Nice sentiments but the reality is we are losing doctors at a frightening rate and it is going to get worse with Obamacare. That is why the term “primary care provider” has become fashionable. It lumps nurse practitioners, nurses and doctors all under one nice sounding umbrella, when in fact there is a difference in the level of education, knowledge, diagnostic skill etc.  Most patients want to have a primary care doctor.  Not a primary care nurse or nurse practitioner.The destruction of our medical care system and the dwindling availability of doctors has destroyed the ability of your members and healthcare consumers to readily access the best care possible since they cannot find a primary care physician.  This shift in the reality of who patients can see when ill or injured does not improve health care.  Nor is it pragmatic and cost effective when it prevents them being seen by a fully trained and licensed medical doctor first for diagnosis and prescribed treatment.  The standards of our healthcare are plummeting fast and the reduced availability of hospitals is next.We are reducing our healthcare across the country to the level that in the past was considered an improvement for the Appalachian Mountain poor. A nurse riding the circuit and a local midwife were a blessing, but a doctor almost unheard of.  Today the problem will be the size of the population in need instead of the primitive and long distances to be traveled.
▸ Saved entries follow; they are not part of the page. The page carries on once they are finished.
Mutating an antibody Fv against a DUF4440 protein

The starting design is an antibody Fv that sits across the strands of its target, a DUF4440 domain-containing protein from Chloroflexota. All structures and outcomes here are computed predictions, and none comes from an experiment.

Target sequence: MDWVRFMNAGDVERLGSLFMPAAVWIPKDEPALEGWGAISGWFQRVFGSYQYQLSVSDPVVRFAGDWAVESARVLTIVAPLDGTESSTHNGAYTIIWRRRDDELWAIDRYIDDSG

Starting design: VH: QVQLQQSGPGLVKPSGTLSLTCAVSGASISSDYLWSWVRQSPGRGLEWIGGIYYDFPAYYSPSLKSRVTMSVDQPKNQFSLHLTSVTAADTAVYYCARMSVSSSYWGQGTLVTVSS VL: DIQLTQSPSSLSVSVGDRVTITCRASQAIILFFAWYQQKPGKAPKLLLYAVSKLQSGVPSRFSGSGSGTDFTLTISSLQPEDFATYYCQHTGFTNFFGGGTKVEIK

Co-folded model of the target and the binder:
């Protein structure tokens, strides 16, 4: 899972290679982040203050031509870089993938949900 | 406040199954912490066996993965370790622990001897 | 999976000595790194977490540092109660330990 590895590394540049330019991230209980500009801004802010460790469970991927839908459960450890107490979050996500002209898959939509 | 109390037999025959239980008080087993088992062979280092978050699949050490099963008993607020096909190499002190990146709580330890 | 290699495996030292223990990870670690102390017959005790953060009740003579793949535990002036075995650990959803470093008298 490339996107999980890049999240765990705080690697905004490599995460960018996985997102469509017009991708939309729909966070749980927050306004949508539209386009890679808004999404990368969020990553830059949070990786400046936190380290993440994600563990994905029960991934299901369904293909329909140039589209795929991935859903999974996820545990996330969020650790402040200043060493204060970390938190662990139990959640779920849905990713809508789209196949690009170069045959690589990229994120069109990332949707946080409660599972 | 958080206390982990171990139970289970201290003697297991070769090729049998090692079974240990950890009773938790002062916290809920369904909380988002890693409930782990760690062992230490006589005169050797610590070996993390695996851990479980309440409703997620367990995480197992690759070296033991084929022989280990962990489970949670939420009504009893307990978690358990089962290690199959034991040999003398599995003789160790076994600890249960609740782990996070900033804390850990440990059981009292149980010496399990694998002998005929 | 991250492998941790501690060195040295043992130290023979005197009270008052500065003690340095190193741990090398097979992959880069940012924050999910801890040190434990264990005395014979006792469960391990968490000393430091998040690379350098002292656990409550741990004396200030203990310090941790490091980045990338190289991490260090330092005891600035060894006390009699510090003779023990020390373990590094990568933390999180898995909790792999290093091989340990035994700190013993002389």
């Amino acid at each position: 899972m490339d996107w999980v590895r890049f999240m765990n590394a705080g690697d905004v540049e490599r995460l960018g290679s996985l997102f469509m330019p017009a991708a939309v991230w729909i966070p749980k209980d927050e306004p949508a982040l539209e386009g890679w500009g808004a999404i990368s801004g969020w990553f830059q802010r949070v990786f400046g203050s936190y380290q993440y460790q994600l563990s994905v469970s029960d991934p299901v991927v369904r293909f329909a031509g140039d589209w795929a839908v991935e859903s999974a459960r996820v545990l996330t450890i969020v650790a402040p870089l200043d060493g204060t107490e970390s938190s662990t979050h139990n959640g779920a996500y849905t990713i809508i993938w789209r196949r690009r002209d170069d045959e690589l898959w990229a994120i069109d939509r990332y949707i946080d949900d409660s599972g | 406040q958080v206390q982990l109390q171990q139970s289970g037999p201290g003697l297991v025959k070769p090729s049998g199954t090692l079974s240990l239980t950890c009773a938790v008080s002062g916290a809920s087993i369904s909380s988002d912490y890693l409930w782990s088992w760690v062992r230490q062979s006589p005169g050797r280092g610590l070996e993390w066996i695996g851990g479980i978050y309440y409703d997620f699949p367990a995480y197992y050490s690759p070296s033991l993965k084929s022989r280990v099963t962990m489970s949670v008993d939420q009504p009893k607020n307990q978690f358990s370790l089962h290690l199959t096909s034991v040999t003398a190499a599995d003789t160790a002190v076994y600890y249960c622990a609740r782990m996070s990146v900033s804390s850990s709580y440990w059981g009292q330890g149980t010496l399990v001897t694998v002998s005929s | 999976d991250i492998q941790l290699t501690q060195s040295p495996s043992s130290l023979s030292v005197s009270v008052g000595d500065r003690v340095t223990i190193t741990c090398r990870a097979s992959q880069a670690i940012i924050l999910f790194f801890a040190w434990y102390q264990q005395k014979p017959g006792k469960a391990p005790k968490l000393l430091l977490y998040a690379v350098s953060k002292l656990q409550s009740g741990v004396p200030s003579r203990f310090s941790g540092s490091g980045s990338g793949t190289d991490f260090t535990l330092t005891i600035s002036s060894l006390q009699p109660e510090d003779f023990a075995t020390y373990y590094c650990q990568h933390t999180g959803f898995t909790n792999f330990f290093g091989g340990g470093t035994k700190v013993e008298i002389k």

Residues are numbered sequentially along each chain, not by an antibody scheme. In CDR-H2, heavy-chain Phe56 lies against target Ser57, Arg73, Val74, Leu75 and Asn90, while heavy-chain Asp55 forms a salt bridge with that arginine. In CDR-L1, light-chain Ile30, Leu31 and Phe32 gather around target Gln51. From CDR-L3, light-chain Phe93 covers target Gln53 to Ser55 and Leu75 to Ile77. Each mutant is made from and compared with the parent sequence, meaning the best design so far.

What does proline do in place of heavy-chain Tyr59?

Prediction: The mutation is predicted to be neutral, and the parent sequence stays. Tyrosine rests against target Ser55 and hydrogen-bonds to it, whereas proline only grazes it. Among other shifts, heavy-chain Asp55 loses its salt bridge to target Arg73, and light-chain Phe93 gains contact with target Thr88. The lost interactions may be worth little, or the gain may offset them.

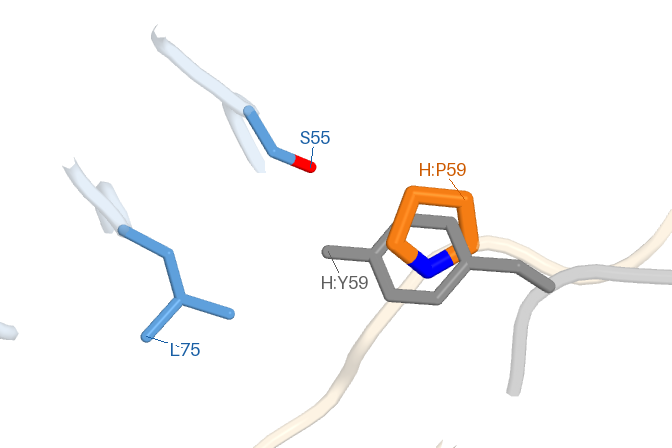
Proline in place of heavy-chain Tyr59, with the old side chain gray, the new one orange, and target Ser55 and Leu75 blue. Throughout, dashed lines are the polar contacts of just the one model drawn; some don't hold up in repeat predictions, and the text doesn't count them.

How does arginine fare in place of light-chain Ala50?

posted by: Stan Muzyk | April 19, 2014  6:36pm

As an outpatient at the West Haven Veteran Center. in the past few years my primary care needs have been serviced exclusively and very adequately by nurse practitioners.  I am in favor of a legislative vote in favor of allowing nurse practitioners to operate in their own offices independently.

posted by: ASTANVET | April 21, 2014  8:48pm

Just a question, if NP’s have the ability to operate their own office, do they not incur the same liability of a doctors office?  or more??? what would be the cost of the rise in malpractice costs for NP’s to operate independent of a Dr’s license?

posted by: Stan Muzyk | April 24, 2014  7:21pm

@ASTANVET: Aren’t you putting the cart in front of the horse? The APRNs have to be approved by our legislature for separate practices before we should really begin exploring the expense cost factors of operating their offices.